La fessée reste légale au Canada:
Dans un jugement partagé à six contre trois, la Cour [suprême] conclut que l'article 43 du Code [criminel], adopté il y a plus de 100 ans et qui autorise parents et éducateurs à recourir à une force "raisonnable" pour la correction physique des enfants, ne va pas à l'encontre de la Charte canadienne des droits.Enfin notre Cour suprême montre que sa bien-pensance a des limites. Les parents peuvent encore user de leur jugement pour éduquer leurs enfants et les utopistes qui ne comprennent pas qu'il est parfois nécessaire de corriger un enfant peuvent aller se rhabiller. La famille est une des rares institution où des règles formelles et "rationnelles" n'ont pas complètement évincé une communauté morale de valeurs partagées. Je ne comprends pas ceux qui veulent judiciariser la relation entre un parent et un enfant.
Attendez un instant. Qui veut judiciariser cette relation?
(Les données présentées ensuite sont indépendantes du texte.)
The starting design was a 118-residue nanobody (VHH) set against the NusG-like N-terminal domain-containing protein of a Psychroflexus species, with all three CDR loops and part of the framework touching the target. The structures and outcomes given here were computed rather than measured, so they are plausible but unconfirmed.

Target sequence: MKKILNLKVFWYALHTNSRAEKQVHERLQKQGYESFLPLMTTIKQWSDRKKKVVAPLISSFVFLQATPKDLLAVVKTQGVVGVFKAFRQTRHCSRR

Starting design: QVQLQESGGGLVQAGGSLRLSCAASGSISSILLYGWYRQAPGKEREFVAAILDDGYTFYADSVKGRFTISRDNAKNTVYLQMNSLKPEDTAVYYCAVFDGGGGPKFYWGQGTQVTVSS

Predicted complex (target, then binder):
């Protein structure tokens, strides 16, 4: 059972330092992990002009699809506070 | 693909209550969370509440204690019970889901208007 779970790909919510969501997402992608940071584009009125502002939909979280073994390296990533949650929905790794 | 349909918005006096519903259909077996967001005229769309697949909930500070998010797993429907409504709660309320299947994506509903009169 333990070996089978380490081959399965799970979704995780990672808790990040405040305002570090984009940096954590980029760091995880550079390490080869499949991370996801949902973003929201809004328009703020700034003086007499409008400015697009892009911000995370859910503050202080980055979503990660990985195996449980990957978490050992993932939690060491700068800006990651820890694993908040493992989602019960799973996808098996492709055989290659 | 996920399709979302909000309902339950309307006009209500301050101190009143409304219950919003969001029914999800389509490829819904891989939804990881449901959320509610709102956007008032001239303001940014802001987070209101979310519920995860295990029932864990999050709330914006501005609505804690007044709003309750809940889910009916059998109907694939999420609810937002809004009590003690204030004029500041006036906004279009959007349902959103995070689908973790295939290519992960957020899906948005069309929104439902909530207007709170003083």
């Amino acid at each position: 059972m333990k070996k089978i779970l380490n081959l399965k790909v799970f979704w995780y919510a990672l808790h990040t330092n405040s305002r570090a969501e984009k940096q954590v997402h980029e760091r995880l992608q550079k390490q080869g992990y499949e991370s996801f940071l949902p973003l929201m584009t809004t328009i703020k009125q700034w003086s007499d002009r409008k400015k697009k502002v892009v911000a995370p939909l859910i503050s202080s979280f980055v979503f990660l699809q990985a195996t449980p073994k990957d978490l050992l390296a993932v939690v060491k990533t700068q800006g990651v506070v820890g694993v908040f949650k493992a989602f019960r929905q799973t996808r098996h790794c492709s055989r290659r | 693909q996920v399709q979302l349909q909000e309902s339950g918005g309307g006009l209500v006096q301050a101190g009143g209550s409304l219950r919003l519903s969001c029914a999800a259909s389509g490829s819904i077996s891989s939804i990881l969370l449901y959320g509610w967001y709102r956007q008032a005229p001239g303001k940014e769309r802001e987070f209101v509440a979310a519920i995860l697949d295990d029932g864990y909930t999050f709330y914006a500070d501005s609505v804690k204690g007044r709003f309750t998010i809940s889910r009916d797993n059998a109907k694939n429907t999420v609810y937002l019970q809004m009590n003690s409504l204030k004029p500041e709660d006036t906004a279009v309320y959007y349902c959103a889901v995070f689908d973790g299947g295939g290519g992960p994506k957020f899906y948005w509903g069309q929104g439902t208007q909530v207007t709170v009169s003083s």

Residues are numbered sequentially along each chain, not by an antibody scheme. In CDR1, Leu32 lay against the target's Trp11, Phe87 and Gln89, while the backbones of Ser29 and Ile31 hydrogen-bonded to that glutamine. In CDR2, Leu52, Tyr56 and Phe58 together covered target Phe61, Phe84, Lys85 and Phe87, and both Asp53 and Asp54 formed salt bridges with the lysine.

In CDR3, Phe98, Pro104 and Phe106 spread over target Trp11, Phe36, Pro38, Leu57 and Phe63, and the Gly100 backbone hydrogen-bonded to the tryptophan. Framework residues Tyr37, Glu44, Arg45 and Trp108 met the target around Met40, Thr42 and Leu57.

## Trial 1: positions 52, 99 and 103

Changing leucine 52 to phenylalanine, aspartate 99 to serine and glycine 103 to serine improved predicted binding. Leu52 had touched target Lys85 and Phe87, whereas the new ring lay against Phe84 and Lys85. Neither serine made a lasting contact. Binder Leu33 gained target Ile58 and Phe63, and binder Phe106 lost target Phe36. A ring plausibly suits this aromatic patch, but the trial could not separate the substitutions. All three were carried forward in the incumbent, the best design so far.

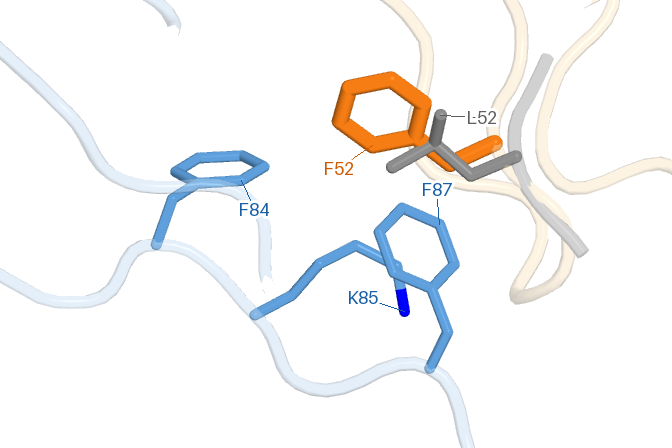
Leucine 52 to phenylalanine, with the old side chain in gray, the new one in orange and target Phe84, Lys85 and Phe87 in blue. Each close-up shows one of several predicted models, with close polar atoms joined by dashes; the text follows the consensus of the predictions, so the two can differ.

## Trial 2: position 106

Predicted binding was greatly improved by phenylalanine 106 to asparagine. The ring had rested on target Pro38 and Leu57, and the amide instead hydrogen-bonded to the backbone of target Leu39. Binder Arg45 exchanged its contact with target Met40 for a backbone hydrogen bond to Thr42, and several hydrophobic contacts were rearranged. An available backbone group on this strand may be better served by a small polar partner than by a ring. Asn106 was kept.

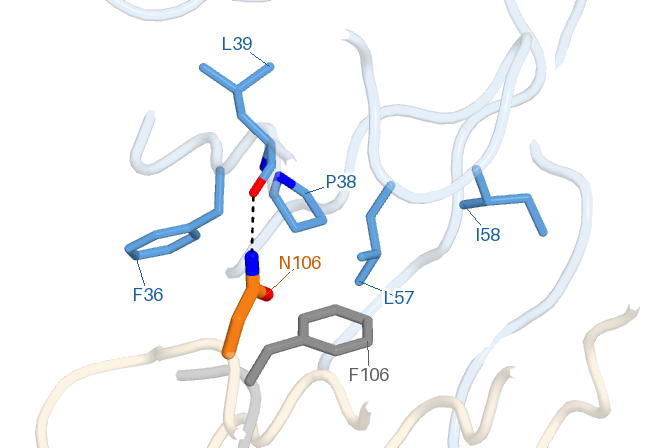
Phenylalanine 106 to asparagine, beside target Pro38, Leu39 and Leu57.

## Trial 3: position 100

Il se trouve que la Commission québécoise des droits de la personne et de la jeunesse a plaidé devant la Cour contre la fessée. Comme vous le savez, c'est cette même Commission qui cherche à étendre grandement la portée déjà large de la Charte québécoise des "droits et libertés" avec une foule de "droits à" bidons. La Commission étant responsable de l'application de la Charte, toute augmentation de la portée de la Charte se traduit nécessairement et évidemment par une augmentation du budget, du prestige, du pouvoir et de l'influence de la Commission. C'est ce qu'on appelle prêcher pour sa paroisse. La Commission fait la même chose dans ce cas-ci: si elle peut réussir à judiciariser la relation entre un parent et un enfant, elle va réussir à introduire progressivement de plus en plus de "droits à" pour les enfants et donc à étendre son empire.
Sûrement que la Commission en baverait si elle pouvait opérer sous les lois belges. Un cardinal belge est poursuivi en justice pour avoir affirmé que l'homosexualité était une perversion sexuelle. Avant, on mettait en prison les homosexuels; maintenant, on met en prison ceux qui disent des choses politiquement incorrectes sur les homosexuels. Bienvenue dans le paradis progressiste.
MISE À JOUR 2004-01-31 18h15: Voir aussi cet article de David Bernstein sur la menace que les Commission de "droits de la personne" font peser sur les libertés civiles.